With the string "partner" as the filter, copy each matching line from the records.

--- Records from a dataset ---
-------

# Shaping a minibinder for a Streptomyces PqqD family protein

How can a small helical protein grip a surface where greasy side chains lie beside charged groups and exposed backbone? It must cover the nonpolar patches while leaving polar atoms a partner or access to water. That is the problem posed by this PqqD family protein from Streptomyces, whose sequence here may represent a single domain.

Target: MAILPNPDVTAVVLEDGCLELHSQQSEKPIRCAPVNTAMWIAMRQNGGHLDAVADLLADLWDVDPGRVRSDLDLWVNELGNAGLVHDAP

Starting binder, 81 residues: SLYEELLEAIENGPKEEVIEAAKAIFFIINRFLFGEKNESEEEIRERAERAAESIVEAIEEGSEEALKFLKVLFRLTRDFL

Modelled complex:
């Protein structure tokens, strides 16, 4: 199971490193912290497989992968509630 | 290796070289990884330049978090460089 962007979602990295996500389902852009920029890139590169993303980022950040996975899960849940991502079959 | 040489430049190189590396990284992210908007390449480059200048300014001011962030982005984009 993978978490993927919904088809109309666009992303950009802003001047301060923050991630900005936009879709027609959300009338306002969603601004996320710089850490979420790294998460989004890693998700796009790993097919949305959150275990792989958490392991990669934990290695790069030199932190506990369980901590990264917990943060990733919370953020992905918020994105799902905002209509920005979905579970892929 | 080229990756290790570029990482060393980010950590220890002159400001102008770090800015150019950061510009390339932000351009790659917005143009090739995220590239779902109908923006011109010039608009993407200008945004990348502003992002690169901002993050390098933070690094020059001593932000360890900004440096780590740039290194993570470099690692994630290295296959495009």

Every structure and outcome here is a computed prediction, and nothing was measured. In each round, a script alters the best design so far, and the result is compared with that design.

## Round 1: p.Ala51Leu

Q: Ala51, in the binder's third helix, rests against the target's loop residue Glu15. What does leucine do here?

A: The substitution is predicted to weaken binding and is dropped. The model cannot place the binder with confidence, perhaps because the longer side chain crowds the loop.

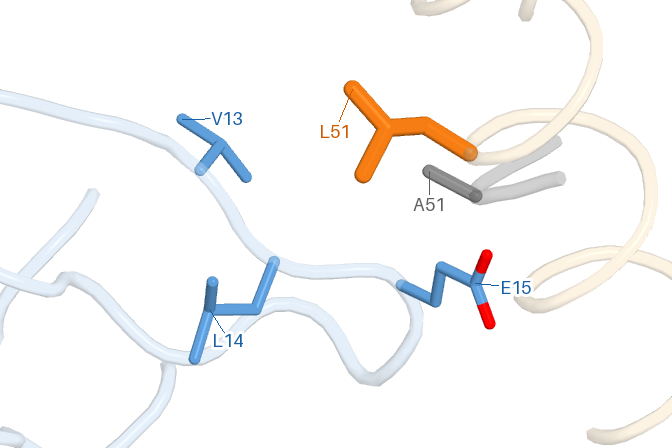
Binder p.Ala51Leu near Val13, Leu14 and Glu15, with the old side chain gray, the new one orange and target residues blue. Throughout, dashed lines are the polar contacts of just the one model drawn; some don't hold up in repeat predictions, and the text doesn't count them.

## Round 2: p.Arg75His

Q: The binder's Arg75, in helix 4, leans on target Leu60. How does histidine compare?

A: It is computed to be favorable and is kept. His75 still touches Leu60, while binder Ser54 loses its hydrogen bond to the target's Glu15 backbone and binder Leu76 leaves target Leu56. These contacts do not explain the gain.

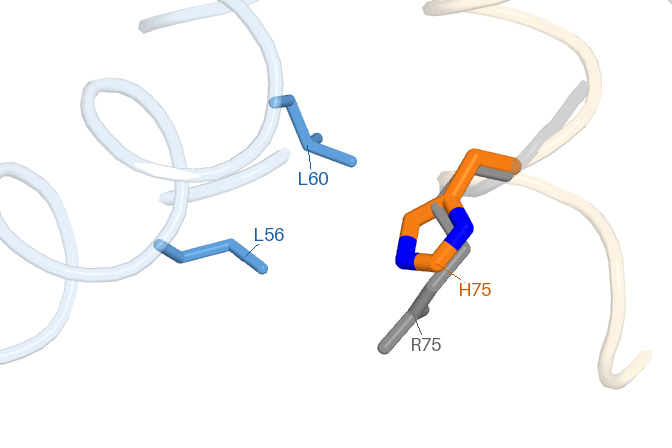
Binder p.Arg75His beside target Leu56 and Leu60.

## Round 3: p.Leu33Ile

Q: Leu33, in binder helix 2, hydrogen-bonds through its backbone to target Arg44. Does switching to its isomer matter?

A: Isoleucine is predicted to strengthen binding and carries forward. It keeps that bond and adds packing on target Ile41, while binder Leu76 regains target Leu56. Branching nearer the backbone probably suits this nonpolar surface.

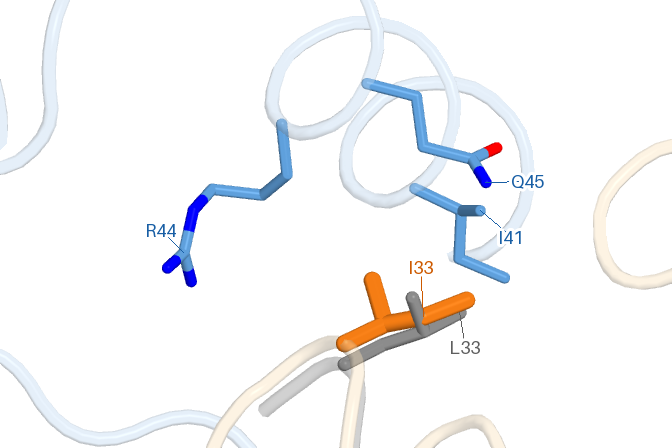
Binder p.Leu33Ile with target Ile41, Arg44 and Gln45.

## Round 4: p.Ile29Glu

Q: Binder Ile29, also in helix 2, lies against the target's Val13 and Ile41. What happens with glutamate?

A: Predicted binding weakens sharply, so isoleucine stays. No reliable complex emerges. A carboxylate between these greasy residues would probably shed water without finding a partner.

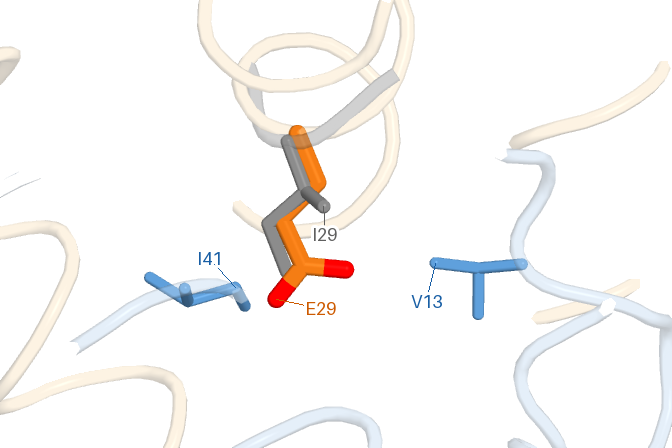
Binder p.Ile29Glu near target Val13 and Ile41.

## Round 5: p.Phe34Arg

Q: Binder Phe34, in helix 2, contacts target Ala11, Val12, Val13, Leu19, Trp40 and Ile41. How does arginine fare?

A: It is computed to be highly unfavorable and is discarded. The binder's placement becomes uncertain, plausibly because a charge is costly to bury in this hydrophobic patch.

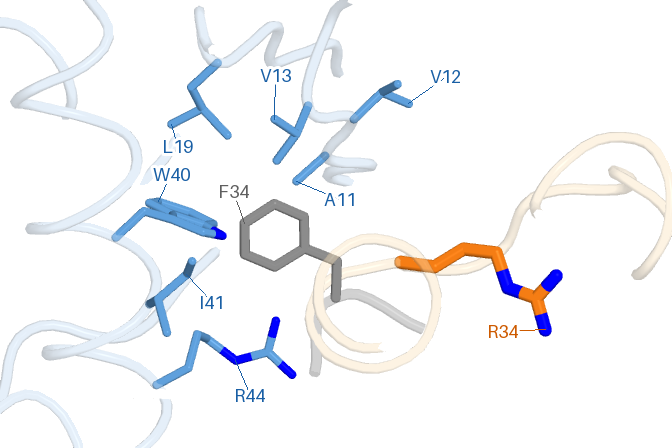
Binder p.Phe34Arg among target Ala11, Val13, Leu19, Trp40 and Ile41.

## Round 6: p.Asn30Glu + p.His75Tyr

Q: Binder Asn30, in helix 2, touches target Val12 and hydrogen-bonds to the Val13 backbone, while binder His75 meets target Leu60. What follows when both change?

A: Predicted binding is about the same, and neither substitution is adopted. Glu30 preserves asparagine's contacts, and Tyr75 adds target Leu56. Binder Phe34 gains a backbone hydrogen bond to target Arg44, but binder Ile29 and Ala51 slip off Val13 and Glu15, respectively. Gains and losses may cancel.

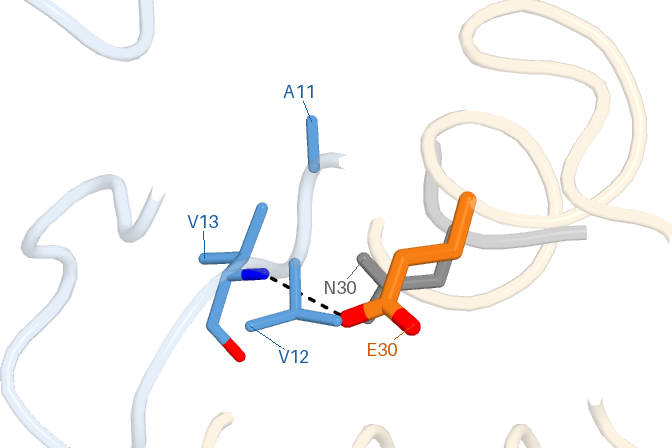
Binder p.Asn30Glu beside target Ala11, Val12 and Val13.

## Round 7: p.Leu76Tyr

-------

--- Written answer ---
How can a small helical protein grip a surface where greasy side chains lie beside charged groups and exposed backbone? It must cover the nonpolar patches while leaving polar atoms a partner or access to water. That is the problem posed by this PqqD family protein from Streptomyces, whose sequence here may represent a single domain.
A: Predicted binding weakens sharply, so isoleucine stays. No reliable complex emerges. A carboxylate between these greasy residues would probably shed water without finding a partner.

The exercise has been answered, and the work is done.